__Your task__
Where a line in the records below contains the string "chain", tally it; give only the final number.

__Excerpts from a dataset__
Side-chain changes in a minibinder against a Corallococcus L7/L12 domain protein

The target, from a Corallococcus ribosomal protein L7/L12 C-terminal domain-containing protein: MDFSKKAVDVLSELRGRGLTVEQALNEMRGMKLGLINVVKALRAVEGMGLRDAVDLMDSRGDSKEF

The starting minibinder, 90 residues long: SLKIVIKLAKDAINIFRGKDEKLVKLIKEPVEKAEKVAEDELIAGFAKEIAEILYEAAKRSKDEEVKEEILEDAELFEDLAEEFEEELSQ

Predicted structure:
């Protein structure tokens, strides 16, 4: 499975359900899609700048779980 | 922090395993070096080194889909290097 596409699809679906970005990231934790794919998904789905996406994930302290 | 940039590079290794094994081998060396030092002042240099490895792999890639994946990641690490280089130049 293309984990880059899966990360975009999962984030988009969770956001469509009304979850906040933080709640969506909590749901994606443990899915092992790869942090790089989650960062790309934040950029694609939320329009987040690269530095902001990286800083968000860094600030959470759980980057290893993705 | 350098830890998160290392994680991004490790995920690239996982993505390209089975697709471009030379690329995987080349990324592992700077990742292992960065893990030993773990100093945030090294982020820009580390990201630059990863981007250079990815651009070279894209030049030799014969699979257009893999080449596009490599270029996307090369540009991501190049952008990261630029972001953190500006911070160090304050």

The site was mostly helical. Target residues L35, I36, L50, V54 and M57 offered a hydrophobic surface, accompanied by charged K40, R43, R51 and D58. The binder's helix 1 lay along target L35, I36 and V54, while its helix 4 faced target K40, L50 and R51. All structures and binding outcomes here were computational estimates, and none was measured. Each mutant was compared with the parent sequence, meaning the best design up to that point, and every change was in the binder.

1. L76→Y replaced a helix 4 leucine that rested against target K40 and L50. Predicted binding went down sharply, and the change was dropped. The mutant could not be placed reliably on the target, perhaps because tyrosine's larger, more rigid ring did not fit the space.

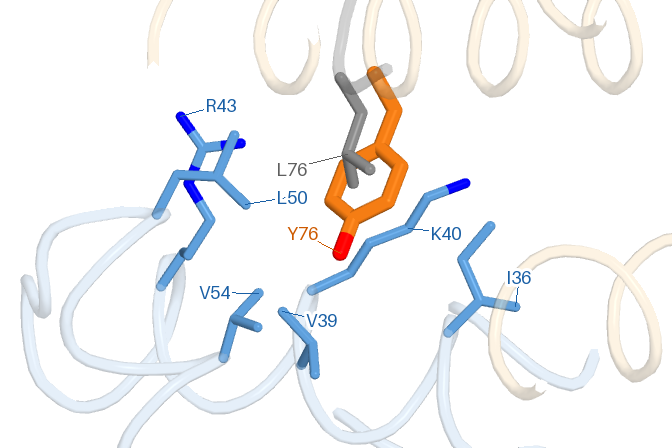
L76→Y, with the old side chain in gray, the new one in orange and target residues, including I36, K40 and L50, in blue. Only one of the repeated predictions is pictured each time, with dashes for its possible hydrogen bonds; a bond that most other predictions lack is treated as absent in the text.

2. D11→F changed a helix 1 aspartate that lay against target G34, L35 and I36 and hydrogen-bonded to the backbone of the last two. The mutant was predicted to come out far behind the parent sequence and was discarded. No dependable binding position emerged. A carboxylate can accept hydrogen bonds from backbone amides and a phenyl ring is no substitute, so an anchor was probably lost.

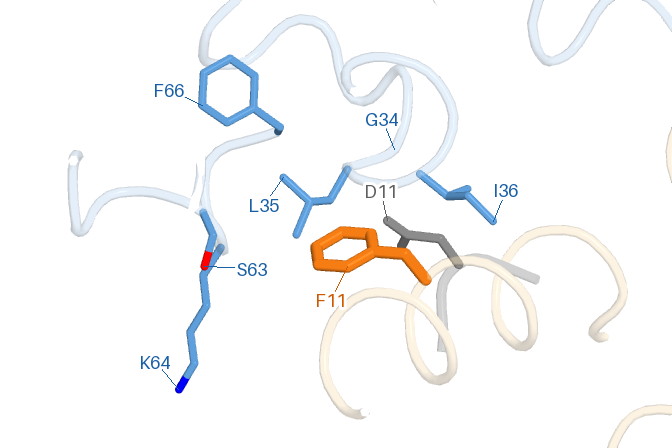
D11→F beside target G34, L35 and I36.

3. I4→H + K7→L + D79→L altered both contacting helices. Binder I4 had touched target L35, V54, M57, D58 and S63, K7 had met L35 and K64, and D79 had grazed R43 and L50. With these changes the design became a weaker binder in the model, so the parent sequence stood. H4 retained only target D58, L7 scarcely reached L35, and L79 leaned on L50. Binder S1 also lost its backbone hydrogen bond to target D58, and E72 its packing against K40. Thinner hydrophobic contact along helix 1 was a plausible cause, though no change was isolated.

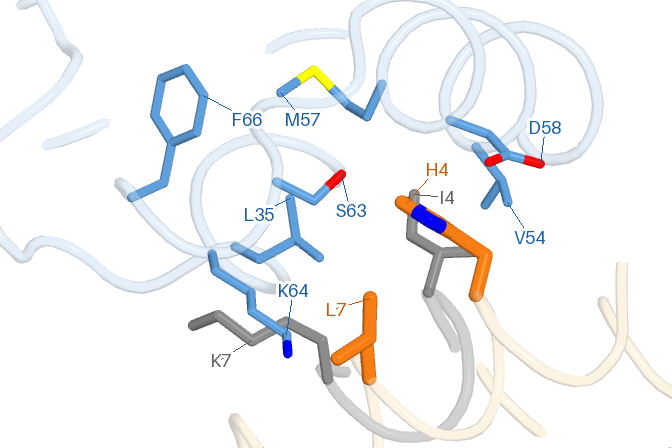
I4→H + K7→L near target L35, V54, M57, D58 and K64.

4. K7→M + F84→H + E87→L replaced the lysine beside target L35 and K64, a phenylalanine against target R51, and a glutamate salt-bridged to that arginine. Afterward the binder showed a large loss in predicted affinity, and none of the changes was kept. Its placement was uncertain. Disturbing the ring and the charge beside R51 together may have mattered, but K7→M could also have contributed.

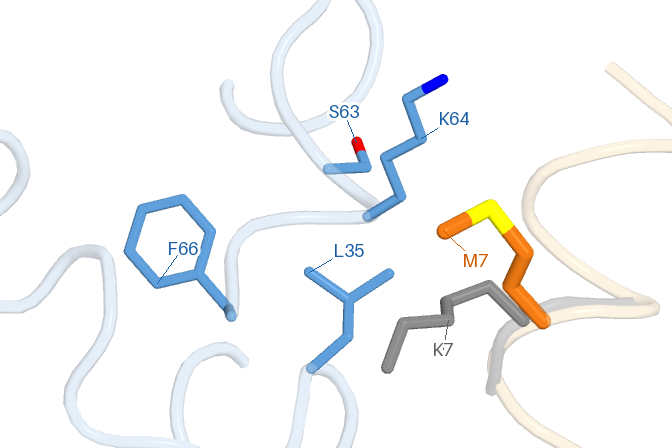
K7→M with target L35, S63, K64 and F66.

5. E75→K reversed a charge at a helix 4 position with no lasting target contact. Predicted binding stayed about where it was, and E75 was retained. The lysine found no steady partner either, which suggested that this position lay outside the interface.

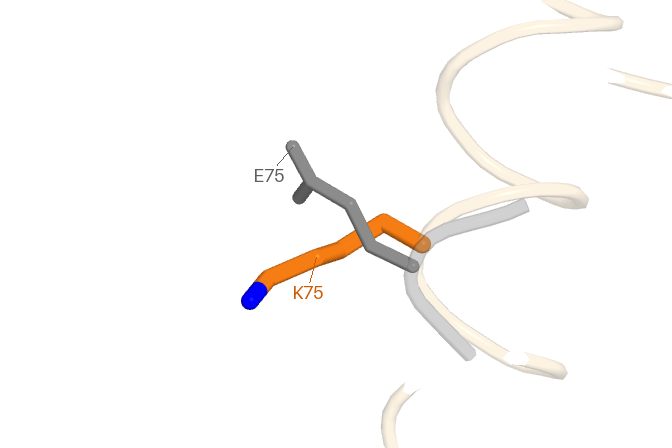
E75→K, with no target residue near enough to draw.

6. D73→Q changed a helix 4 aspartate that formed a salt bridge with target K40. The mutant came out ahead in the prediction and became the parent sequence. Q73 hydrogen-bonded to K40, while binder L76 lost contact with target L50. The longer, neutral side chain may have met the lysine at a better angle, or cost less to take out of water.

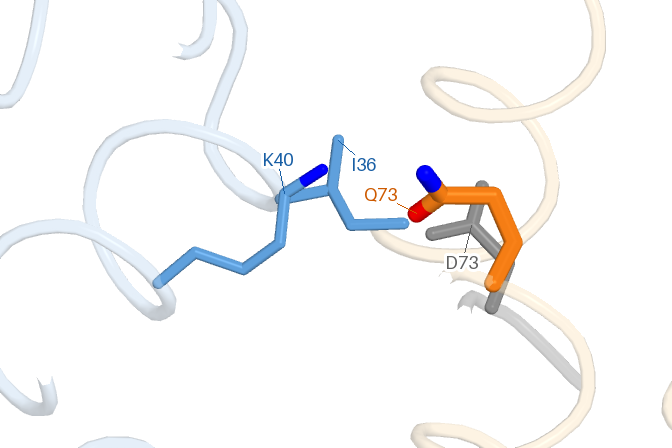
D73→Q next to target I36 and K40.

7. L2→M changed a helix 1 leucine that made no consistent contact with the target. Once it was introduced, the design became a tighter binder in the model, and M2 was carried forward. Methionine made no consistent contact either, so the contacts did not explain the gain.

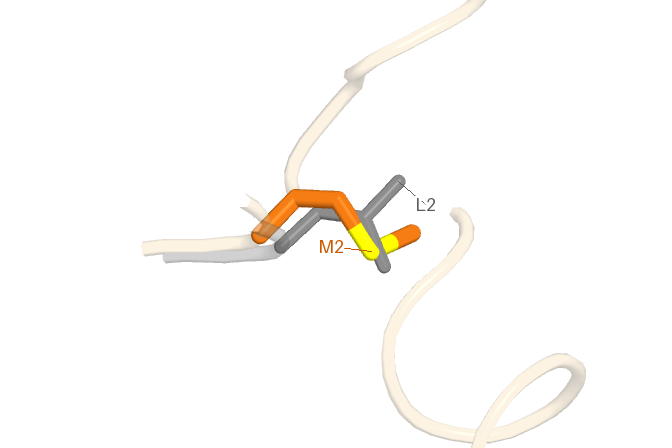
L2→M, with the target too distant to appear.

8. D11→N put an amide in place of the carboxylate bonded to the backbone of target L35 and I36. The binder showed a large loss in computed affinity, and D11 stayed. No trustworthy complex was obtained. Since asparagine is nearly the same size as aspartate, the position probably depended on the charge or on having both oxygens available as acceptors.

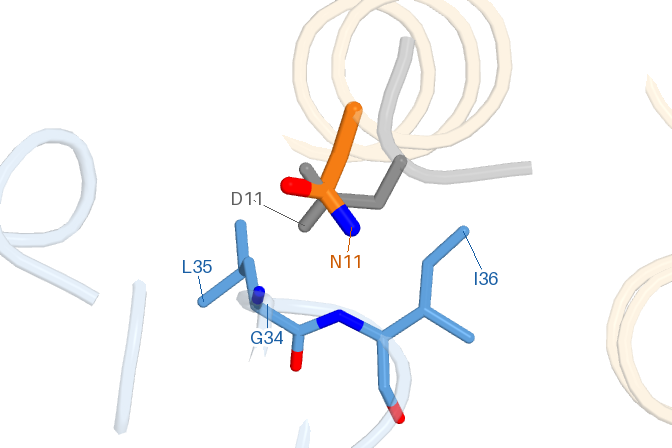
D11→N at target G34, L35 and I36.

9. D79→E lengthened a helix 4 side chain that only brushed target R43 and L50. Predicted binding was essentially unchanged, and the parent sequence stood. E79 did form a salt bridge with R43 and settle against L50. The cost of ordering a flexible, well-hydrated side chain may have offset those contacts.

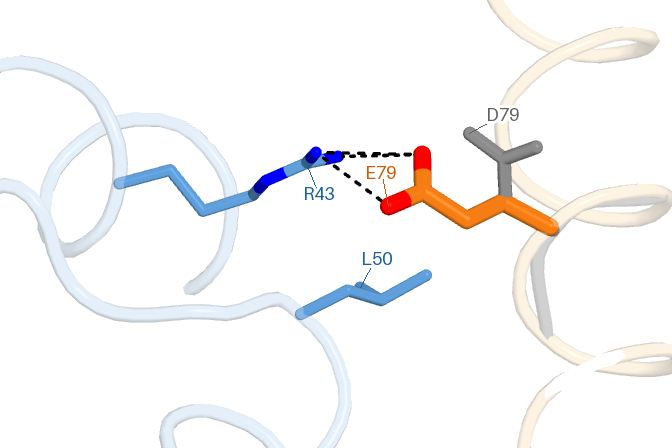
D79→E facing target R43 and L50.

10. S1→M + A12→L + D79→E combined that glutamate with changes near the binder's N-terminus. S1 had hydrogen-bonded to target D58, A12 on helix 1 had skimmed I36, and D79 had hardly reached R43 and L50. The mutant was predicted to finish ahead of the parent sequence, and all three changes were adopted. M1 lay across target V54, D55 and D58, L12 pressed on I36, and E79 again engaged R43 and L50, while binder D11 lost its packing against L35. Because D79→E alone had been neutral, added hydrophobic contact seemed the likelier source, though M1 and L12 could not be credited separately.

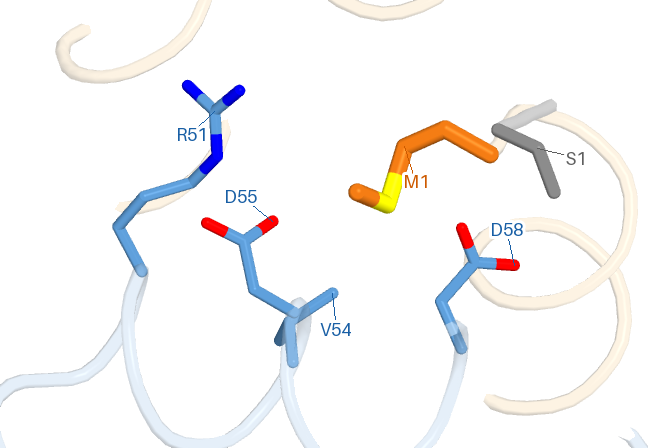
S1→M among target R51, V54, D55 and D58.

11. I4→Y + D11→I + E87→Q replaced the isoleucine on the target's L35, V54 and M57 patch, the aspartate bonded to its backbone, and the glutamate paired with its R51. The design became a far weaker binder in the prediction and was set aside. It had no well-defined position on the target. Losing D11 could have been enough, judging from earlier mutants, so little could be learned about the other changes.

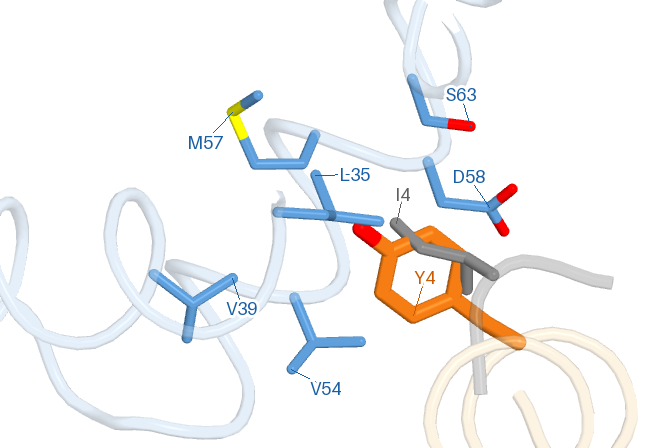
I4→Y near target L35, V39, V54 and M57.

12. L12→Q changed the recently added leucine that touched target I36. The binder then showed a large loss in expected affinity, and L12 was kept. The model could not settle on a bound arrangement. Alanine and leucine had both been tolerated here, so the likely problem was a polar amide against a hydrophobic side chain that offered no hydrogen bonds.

__Answer box__
5